The use of machine learning has allowed us to solve many of our problems. It can allow us to effectively manage bandwidth, possibly predict solar flares, automate the rooting out of weeds, and so much more. The ability to learn and experience the world much as humans do allows our machines to be better at the tasks we give them.
Sometimes, they're even better than humans are. US chemists have created a machine-learning algorithm that studies successful and failed experiments in order to beat humans at predicting ways to make crystals.
The study, which was reported in Nature, involved the creation of templated vanadium selenites: compounds of vanadium, selenium and oxygen, in which small organic molecules, such as amines, guide the arrangement of the elements.
To train the algorithm, it was fed data on nearly 4,000 attempts to make the crystals under different conditions such as temperature, concentration, reactant quantity and acidity. This involved transcribing data on failed "dark reactions" from the chemist's own lab notebooks into a format the machine recognizes and understands. Using this data, the machine was tasked with picking out principles that separated successful experiments from failures.
For their test, the researchers chose previously untried combinations of reactants, and then tried to predict the combination of reactant conditions that would be best to make selenite materials. The algorithm was able to give combinations that resulted in a crystalline product in 89% of around 500 cases.
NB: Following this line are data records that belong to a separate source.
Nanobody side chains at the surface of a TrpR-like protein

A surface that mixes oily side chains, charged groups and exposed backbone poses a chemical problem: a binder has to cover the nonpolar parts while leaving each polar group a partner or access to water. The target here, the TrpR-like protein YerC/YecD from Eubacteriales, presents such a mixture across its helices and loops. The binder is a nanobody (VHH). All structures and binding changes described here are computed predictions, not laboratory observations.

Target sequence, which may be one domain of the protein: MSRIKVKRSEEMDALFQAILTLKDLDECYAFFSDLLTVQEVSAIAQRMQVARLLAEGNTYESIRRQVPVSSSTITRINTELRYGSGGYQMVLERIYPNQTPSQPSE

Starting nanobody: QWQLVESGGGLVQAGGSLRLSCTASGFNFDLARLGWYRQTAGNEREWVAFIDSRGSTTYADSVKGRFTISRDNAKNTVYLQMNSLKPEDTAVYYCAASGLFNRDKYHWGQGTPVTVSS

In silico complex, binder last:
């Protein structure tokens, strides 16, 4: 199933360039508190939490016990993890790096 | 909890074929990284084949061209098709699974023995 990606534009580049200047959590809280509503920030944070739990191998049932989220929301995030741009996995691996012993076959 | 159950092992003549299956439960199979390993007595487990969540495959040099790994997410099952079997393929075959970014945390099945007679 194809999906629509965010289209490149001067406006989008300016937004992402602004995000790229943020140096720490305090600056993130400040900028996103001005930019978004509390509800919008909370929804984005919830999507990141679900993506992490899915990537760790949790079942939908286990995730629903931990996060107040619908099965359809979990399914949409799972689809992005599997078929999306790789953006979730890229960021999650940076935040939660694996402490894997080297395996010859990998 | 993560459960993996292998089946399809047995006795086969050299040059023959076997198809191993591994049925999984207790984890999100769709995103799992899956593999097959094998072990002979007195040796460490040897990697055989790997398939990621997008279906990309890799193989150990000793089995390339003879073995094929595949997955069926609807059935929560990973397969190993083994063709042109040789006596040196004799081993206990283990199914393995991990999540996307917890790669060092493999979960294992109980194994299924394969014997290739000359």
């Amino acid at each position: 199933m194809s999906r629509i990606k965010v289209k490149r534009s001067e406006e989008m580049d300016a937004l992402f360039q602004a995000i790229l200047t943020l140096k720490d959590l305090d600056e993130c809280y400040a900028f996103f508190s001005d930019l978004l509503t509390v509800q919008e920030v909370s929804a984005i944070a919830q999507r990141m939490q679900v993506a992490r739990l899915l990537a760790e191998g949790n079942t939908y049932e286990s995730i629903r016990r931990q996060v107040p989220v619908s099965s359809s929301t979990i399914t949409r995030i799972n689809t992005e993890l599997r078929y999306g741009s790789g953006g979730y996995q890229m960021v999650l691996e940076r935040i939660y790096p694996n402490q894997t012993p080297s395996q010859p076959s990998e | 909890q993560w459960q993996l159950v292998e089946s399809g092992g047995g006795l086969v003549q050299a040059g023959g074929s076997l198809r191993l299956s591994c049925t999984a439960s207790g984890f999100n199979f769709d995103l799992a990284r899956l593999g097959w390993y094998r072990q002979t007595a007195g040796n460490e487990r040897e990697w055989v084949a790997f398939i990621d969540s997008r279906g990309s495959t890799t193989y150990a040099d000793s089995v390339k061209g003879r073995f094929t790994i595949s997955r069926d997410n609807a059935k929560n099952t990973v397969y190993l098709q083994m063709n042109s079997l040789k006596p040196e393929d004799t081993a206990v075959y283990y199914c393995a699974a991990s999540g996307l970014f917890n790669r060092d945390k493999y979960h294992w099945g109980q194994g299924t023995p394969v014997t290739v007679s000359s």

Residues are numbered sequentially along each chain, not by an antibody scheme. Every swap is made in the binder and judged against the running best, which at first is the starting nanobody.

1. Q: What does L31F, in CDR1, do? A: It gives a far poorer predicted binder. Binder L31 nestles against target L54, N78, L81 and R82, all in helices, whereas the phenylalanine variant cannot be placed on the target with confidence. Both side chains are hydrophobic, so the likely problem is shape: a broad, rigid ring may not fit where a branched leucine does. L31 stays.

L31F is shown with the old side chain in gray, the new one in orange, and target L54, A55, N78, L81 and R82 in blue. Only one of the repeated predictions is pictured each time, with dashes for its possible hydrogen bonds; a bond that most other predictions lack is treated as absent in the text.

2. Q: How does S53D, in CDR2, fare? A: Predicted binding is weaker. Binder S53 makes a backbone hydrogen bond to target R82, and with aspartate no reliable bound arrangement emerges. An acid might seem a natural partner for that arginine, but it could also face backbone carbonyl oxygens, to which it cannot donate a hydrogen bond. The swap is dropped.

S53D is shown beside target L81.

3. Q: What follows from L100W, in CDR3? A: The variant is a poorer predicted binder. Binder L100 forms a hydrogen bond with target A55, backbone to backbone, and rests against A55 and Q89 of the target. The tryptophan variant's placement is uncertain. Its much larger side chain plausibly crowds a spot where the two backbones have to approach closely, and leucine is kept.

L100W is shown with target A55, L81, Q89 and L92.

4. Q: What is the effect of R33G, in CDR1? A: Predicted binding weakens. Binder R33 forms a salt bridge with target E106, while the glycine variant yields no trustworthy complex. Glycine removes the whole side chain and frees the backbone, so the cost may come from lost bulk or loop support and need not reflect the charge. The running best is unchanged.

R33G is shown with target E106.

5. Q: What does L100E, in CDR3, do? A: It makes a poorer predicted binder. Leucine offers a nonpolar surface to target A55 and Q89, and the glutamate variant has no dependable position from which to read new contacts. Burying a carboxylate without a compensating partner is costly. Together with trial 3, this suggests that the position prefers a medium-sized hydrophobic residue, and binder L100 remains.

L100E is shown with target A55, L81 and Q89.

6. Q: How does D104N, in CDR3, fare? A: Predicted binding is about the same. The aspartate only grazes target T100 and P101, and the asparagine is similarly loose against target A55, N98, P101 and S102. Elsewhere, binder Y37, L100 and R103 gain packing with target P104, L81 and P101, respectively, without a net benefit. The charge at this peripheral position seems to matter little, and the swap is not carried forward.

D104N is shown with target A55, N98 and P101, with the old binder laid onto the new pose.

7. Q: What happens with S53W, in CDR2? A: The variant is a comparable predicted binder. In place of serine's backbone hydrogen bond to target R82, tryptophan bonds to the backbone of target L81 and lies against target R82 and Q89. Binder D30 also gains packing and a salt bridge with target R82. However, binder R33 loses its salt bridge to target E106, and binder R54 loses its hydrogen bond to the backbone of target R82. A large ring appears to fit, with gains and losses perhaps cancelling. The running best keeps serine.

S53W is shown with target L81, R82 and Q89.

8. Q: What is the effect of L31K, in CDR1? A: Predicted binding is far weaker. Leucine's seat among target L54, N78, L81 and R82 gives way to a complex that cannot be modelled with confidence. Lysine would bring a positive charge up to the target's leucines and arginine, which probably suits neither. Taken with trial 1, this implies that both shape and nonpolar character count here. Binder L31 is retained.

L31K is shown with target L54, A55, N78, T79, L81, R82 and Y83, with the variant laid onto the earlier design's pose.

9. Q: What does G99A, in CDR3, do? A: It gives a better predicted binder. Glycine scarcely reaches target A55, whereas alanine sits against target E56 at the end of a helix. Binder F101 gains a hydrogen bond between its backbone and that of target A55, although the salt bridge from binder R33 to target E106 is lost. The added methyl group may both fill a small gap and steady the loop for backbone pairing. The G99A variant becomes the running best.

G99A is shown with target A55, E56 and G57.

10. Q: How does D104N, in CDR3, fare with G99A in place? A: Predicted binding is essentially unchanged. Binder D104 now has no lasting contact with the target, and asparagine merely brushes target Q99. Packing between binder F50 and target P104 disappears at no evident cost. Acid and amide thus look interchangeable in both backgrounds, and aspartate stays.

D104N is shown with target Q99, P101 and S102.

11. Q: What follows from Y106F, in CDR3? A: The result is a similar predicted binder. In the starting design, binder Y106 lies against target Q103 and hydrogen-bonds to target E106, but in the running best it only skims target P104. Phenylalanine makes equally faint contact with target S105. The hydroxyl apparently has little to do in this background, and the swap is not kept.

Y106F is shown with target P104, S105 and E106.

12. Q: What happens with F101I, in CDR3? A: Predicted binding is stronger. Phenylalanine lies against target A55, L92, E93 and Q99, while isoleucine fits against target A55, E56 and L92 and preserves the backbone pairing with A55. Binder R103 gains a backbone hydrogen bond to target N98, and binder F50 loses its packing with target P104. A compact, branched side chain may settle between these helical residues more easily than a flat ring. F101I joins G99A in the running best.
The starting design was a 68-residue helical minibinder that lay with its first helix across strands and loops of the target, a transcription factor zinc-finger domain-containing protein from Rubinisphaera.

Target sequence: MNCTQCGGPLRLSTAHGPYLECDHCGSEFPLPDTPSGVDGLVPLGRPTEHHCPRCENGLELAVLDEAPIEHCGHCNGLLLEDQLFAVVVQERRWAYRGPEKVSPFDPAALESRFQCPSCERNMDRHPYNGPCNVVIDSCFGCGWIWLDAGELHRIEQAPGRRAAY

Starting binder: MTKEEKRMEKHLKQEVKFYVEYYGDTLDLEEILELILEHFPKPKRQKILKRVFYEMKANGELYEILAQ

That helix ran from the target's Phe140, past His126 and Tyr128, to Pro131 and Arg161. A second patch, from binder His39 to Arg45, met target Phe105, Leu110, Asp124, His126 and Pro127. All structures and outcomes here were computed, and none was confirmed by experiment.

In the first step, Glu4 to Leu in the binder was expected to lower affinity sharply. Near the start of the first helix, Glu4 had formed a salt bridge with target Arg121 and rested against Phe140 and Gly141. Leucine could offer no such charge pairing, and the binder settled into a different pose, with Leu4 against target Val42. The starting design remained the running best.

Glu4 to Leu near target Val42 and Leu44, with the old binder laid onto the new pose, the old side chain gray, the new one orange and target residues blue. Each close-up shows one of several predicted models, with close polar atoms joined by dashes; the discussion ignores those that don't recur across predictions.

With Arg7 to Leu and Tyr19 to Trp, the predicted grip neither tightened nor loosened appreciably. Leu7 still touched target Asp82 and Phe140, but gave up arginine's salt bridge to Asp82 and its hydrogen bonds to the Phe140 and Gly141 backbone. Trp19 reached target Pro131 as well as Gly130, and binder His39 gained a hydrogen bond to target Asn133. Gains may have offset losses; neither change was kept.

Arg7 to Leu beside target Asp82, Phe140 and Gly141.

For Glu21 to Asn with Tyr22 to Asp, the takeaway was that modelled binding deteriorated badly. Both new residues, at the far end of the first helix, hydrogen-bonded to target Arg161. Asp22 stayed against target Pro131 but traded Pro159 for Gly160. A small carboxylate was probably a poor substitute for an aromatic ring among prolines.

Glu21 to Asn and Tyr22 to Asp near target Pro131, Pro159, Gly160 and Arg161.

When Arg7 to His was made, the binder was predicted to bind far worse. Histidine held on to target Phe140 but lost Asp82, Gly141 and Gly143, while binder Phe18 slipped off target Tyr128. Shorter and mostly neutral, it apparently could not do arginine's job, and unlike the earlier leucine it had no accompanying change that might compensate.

By comparison, the researchers' ten accumulated years of experience with the materials was successful only 78% of the time.
The chemists then converted the results into a decision tree, or a series of makeshift rules that scientists can use for guidance in the lab, involving simple questions like "Is sodium present?" or "Is the pH greater or less than 3?"
To facilitate further study and to get more data, the team has set up a website, called the Dark Reactions Project, to encourage others to share—in a machine-readable format—their own failed attempts to make new crystals.
As Alex Norquist, a materials-synthesis researcher who participated in the study, observes, "Failed reactions contain a vast amount of unreported and unextracted information. There are far more failures than successes, but only the successes generally get published."